A purchasing alliance shall not do any of the following:
(a) Purchase health care services, assume risk for the cost or provision of health services, or otherwise contract with health care providers for the provision of health care services directly to enrollees.
(b) Exclude a small employer or eligible employee or dependent of an eligible employee of a small employer from membership in the purchasing alliance who agrees to pay fees for membership and the premium for coverage through the purchasing alliance and who abides by the bylaws and rules of the purchasing alliance.
(c) Prohibit the participation of small employers, as described in subdivision (a) of Section 1357.03 of the Health and Safety Code and in subdivision (b) of Section 10705, or utilize risk adjustment practices that conflict with the small employer group health provisions described in subdivisions (a) and (b) of Section 1357.12 of the Health and Safety Code and subdivision (b) of Section 10714.
(d) Charge a fee not directly related to the operation of the purchasing alliance.
(e) As a condition of participation, require an employer or small employer, eligible employee or dependent to subscribe to nonhealth care or nonhealth insurance related products or services.

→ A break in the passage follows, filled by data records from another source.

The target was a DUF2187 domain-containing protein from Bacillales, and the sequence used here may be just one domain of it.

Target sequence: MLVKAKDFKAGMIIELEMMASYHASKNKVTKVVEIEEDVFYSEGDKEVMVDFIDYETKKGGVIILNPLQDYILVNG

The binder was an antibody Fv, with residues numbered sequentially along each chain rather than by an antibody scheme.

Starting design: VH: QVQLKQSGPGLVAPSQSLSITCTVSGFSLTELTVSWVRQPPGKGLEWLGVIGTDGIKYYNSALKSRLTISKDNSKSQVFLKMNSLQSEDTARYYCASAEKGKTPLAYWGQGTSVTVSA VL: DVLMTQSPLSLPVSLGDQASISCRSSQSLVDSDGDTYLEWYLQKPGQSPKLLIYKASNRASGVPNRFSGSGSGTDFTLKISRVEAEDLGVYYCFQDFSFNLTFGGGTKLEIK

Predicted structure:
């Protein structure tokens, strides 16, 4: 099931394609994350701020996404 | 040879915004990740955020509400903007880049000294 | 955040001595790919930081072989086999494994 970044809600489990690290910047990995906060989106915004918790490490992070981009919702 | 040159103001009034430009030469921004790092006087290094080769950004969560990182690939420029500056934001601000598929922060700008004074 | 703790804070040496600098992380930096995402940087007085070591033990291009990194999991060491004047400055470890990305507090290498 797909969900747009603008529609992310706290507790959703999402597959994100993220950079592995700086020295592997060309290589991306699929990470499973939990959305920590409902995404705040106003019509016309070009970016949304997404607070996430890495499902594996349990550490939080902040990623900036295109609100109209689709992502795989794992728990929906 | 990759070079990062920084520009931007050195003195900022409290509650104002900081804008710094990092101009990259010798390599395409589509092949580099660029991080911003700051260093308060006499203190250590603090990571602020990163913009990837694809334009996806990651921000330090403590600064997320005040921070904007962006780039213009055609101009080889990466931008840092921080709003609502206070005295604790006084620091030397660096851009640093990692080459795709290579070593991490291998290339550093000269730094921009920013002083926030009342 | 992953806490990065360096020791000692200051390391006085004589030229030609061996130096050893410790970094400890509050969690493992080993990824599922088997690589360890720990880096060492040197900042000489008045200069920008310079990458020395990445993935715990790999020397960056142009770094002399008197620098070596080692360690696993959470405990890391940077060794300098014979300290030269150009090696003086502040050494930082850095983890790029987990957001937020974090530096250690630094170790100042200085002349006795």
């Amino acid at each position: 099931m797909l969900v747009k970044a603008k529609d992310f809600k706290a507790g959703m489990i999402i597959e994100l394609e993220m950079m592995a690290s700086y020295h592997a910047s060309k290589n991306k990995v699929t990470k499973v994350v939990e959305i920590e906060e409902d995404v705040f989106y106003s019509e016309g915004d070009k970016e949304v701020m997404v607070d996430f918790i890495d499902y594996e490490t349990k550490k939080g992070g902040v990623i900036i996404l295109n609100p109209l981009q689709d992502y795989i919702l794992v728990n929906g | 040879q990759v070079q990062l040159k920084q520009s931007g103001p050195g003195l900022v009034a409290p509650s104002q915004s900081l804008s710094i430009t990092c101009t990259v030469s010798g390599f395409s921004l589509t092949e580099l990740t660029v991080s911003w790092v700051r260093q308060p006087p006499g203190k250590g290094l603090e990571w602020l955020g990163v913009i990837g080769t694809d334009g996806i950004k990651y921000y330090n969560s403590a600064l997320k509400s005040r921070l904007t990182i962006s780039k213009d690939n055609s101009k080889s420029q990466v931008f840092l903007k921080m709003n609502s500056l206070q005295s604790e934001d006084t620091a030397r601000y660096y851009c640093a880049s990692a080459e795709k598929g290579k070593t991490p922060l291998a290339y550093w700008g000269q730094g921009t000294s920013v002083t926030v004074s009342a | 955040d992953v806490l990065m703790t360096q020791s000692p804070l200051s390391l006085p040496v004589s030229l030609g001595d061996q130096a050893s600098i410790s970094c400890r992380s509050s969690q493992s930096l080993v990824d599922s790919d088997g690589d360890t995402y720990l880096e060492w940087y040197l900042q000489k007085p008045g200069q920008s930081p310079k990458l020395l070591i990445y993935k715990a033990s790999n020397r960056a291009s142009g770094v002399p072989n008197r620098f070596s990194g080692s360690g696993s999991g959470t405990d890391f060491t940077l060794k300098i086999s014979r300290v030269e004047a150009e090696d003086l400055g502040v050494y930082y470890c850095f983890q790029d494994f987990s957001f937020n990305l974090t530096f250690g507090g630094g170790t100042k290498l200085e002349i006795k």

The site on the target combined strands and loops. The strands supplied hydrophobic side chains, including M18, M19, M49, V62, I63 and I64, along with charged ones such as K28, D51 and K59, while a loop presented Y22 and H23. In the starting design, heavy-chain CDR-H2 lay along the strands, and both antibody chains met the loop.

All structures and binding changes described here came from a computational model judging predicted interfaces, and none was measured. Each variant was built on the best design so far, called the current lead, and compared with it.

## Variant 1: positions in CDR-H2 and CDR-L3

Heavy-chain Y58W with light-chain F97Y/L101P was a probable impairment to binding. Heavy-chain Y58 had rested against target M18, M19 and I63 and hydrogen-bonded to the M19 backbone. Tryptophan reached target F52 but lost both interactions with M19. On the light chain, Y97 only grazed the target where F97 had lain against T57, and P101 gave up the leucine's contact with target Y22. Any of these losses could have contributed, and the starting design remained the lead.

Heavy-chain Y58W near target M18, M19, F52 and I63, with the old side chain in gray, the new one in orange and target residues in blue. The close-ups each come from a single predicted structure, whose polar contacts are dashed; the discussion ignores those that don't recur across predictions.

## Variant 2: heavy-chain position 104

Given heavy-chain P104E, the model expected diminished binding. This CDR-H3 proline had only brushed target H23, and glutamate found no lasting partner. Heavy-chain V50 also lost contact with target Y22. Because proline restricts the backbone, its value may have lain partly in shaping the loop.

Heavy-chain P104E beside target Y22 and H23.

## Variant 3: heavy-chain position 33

(f) Operate the purchasing alliance or market the purchasing alliance in a service region in a way that would cause the purchasing alliance to select a risk pool with health care utilization that is significantly below the average for all similar groups with similar coverage in the same region.

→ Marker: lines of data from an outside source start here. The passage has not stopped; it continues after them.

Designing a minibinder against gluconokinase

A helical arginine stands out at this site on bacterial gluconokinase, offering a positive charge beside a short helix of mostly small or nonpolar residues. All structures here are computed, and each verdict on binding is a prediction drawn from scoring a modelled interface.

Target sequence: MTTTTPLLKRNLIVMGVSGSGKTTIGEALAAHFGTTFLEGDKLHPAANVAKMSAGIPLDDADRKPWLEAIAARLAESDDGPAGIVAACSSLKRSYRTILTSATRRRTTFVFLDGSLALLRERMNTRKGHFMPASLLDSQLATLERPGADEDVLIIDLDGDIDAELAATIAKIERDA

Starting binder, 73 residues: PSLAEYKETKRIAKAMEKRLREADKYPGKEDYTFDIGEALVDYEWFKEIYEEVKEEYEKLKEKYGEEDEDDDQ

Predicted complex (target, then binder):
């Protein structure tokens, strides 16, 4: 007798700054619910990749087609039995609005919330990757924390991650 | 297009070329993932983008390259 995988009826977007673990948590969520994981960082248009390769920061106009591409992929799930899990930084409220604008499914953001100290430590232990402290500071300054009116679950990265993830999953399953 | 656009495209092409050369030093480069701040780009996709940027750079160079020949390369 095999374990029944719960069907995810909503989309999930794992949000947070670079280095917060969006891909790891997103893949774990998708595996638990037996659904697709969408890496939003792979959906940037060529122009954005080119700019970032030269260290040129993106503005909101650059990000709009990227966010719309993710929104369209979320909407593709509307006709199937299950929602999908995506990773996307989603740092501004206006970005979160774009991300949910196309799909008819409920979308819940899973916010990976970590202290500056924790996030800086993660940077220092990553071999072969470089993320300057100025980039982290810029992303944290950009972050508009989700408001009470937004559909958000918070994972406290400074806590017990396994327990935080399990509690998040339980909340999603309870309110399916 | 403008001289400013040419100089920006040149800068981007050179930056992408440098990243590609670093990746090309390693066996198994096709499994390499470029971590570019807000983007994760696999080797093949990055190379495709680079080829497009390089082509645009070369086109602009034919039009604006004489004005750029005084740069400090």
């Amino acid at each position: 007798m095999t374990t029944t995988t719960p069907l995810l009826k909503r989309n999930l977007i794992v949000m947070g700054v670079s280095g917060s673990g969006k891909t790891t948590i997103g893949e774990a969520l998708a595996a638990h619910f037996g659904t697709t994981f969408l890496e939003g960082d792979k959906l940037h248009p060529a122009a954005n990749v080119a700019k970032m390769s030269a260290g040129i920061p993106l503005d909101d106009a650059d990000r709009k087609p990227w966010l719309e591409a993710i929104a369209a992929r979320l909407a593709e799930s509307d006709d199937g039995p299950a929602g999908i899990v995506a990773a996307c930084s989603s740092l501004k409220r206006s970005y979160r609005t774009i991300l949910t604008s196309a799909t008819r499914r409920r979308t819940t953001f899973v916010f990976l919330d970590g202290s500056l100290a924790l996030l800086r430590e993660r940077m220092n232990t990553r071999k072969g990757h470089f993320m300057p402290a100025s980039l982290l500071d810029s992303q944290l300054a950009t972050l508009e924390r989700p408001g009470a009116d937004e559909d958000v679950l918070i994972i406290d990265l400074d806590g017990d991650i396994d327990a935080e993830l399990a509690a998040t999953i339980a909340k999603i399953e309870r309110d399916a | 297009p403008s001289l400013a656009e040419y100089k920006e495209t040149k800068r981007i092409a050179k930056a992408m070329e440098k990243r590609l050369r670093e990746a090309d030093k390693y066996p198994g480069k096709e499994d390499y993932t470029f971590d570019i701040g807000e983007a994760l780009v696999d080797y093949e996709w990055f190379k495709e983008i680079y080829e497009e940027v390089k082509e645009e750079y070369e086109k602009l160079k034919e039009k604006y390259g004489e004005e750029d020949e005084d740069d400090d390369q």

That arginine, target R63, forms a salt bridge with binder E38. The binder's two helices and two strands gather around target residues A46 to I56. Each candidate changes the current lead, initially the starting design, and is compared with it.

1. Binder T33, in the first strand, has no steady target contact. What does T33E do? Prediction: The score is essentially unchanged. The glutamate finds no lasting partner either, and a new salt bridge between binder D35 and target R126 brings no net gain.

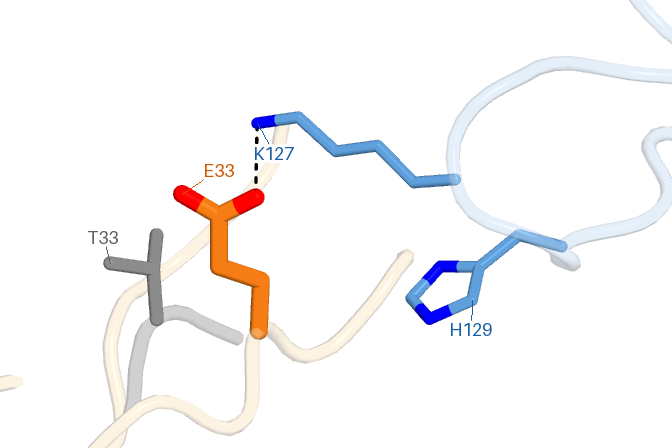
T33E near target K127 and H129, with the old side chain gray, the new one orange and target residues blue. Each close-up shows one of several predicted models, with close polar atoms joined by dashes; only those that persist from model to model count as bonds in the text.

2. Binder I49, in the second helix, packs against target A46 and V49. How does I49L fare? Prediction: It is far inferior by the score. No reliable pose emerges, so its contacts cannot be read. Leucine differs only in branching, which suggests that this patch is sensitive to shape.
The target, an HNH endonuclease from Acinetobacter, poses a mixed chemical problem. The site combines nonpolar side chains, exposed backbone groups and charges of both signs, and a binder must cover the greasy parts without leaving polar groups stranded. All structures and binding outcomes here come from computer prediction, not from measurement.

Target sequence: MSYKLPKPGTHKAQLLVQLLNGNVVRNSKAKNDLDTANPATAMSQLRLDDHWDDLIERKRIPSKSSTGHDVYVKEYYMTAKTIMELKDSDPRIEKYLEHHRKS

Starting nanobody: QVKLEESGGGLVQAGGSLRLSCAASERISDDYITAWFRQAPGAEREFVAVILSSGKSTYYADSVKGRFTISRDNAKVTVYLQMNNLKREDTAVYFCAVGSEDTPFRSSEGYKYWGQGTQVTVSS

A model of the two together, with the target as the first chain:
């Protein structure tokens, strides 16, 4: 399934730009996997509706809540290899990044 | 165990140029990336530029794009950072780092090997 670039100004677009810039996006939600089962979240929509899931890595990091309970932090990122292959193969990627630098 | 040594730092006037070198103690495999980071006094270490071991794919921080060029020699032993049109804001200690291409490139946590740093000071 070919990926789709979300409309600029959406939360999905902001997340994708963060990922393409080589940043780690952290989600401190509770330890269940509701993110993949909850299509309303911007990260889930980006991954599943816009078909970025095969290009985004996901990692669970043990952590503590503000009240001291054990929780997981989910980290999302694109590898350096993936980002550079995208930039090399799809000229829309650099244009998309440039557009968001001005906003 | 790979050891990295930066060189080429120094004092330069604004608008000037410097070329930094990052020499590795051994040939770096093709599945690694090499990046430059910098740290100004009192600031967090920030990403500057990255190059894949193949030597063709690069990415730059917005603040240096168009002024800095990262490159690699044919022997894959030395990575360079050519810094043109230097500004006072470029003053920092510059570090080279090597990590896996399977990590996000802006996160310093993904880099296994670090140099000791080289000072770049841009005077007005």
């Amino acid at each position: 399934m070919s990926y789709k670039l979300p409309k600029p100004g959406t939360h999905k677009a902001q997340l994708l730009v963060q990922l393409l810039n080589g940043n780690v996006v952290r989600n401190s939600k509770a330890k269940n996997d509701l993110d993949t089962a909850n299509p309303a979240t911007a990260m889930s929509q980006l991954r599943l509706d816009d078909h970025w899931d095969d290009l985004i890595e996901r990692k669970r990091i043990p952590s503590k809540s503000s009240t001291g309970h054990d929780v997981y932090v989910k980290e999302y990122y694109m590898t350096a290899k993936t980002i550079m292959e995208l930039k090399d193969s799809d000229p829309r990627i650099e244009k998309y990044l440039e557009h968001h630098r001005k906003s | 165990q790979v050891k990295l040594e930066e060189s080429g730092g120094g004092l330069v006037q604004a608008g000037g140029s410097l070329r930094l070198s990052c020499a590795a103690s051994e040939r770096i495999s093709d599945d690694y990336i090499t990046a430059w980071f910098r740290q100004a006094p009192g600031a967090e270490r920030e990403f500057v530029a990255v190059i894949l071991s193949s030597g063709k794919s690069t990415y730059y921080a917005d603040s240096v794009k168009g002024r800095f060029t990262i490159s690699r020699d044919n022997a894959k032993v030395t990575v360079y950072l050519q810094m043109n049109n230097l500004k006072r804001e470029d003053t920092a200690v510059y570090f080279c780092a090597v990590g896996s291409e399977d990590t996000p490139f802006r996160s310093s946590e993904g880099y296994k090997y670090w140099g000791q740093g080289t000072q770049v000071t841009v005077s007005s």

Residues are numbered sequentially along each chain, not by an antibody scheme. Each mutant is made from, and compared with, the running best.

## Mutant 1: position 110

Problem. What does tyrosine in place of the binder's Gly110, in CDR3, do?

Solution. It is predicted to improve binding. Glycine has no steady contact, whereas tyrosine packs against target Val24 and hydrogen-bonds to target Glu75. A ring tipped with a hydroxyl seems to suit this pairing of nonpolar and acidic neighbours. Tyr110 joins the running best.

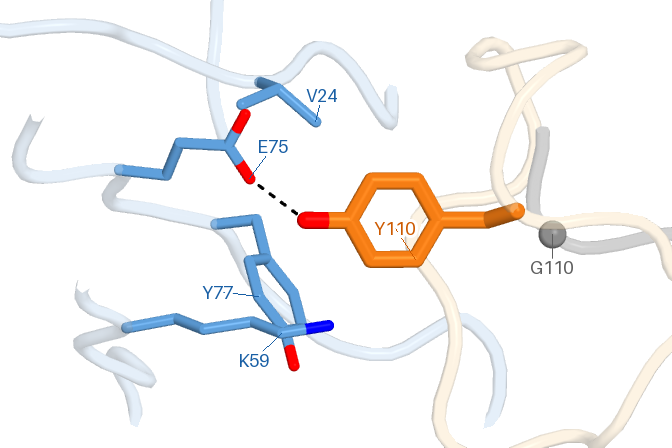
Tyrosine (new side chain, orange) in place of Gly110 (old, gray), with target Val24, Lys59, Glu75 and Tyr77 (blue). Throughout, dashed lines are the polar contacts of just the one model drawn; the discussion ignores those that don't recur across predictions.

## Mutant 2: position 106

(g) Engage in any competitive act or practice that results in the selection of small employers and his or her enrollees and dependents based on actual or expected health status, claims experience, medical utilization, industry, occupation, or geographic location within the service region.
(h) Require or take any action inconsistent or in conflict with state laws or regulations.
(Added by Stats. 1996, Ch. 916, Sec. 1. Effective January 1, 1997.)